Early signs of women’s aspirations for gender equality in Eretz Israel were apparent as far back as the First Aliyah, as some women chose to take part in public affairs or nonconventional professions. Although the pages of history have not granted them their proper place – they operated in a world of preconceptions and discrimination against women, their fight for self-realization and equal opportunity cleared a path and inspired others.
The State of Israel embraced equality as a core principle early on, and just three years after the establishment of the State the Knesset passed the Women’s Equal Rights Law of 1951, guaranteeing equal treatment of women and men.
Women have yet to be fully included in society’s most influential bodies, but the efforts of these pioneering women set a quiet social revolution in motion, furthering gender equality and changing our society.
Nehama Pohatchevsky
1869, Brest, White Russia – 1934, Rishon LeZion, Israel
Author Nehama Pohatchevsky, known as Nefesh (“soul” in Hebrew, based on her maiden name, Nehama Feinstein) wrote articles in Hebrew as a youth in Russia and corresponded with poet and scholar Yehuda Leib Gordon (Yalag,Y.L.G). Her desire to immigrate to Eretz Israel was realized in 1889, following her marriage to Michel Pohatchevsky of Rishon LeZion.
Writing was in her blood. Nehama Pohatchevsky wrote about the lives of the pioneers and about building the national Jewish homeland in Eretz Israel, focusing on the struggles of the “new woman” in the newly developing Jewish community in the ancient homeland and her position in the family and in society.
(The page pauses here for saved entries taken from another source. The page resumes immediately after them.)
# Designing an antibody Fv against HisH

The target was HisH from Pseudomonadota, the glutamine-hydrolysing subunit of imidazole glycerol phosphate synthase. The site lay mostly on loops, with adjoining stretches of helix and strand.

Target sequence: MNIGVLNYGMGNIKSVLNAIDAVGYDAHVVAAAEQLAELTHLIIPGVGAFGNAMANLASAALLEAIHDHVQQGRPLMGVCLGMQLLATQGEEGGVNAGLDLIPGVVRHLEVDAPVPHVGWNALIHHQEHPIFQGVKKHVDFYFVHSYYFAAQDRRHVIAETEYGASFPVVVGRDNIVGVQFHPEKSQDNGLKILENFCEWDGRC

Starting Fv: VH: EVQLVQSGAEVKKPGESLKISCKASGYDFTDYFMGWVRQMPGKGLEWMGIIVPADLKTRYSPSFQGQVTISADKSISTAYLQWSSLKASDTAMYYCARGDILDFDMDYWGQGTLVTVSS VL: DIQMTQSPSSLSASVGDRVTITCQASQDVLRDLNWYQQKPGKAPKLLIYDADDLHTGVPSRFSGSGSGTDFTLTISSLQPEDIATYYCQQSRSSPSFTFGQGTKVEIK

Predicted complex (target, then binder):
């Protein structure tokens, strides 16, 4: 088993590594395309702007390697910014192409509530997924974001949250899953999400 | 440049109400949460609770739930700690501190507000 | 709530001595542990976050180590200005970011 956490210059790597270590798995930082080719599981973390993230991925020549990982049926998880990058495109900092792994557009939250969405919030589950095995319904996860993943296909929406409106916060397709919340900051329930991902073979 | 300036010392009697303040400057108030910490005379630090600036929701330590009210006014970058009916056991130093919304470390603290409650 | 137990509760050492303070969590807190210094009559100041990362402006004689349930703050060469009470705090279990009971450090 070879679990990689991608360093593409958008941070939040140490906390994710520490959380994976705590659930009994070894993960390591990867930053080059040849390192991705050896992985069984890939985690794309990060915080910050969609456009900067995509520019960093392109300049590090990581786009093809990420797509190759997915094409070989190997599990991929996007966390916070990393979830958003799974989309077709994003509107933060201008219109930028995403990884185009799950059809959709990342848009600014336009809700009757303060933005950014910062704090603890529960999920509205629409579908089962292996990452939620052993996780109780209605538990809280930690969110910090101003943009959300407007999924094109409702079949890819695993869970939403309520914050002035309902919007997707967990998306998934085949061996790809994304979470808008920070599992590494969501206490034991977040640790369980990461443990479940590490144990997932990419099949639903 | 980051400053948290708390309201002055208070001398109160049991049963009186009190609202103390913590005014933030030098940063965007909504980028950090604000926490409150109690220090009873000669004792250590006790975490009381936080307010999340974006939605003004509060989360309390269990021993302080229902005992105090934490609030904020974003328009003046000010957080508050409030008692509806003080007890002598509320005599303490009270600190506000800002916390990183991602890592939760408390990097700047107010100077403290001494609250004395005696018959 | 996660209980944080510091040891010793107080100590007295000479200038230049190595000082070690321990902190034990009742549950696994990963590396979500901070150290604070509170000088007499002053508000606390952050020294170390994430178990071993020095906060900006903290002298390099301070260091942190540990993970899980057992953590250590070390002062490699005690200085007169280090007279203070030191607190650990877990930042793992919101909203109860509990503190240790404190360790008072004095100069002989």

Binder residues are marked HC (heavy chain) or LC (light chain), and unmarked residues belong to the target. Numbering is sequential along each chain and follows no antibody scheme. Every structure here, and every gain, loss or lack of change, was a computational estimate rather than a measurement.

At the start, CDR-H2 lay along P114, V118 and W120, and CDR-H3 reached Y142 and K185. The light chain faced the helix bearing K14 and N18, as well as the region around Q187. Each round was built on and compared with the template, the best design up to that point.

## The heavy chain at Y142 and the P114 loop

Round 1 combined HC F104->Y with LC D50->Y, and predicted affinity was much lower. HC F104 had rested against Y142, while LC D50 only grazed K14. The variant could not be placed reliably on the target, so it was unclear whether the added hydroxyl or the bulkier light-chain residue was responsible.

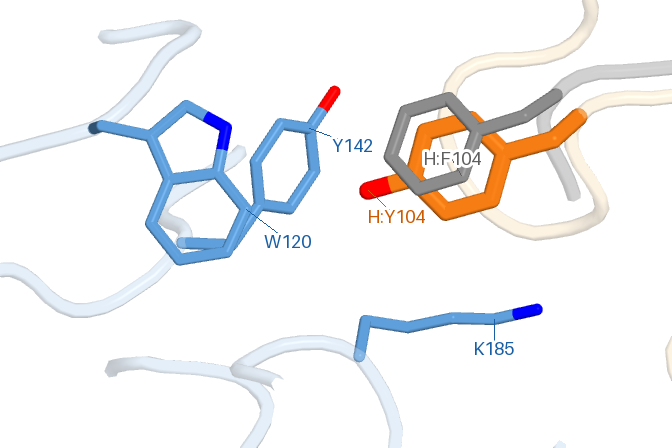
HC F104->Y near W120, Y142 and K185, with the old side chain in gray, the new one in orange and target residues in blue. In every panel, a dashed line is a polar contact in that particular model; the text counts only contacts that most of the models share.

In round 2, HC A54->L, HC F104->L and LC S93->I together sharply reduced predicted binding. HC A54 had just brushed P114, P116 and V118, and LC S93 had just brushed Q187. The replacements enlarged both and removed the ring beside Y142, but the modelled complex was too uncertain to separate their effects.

Thus she is known as the first female Hebrew author of Eretz Israel.
Life in the agricultural community was difficult during the First Aliyah and she worked hard raising her children, on the family farm and in the community. Although her two eldest sons passed away in infancy, she raised her son and daughter Asahel and Efrat. Nefesh was a pioneer and a woman ahead of her time. While working as a farmer and an author, she was also a public activist who fought for Hebrew labor and for instilling the Hebrew language, and also promoted equal rights and voting rights for women. She founded and was active in the Bikur Cholim Association, served as a mediator in the Rishon LeZion Magistrates Court, assisted new immigrants from Yemen and was a member of the Moshava Committee and the National Committee. She published articles and stories. Her collections of stories BeYehuda HaHadasha (In the New Yehuda) (1911) and BaKfar UbaAvoda (In the Village and at Work) (1930) were published in her lifetime, while her novel BaMidron (On the Decline) was published 70 years after her death, in 2004.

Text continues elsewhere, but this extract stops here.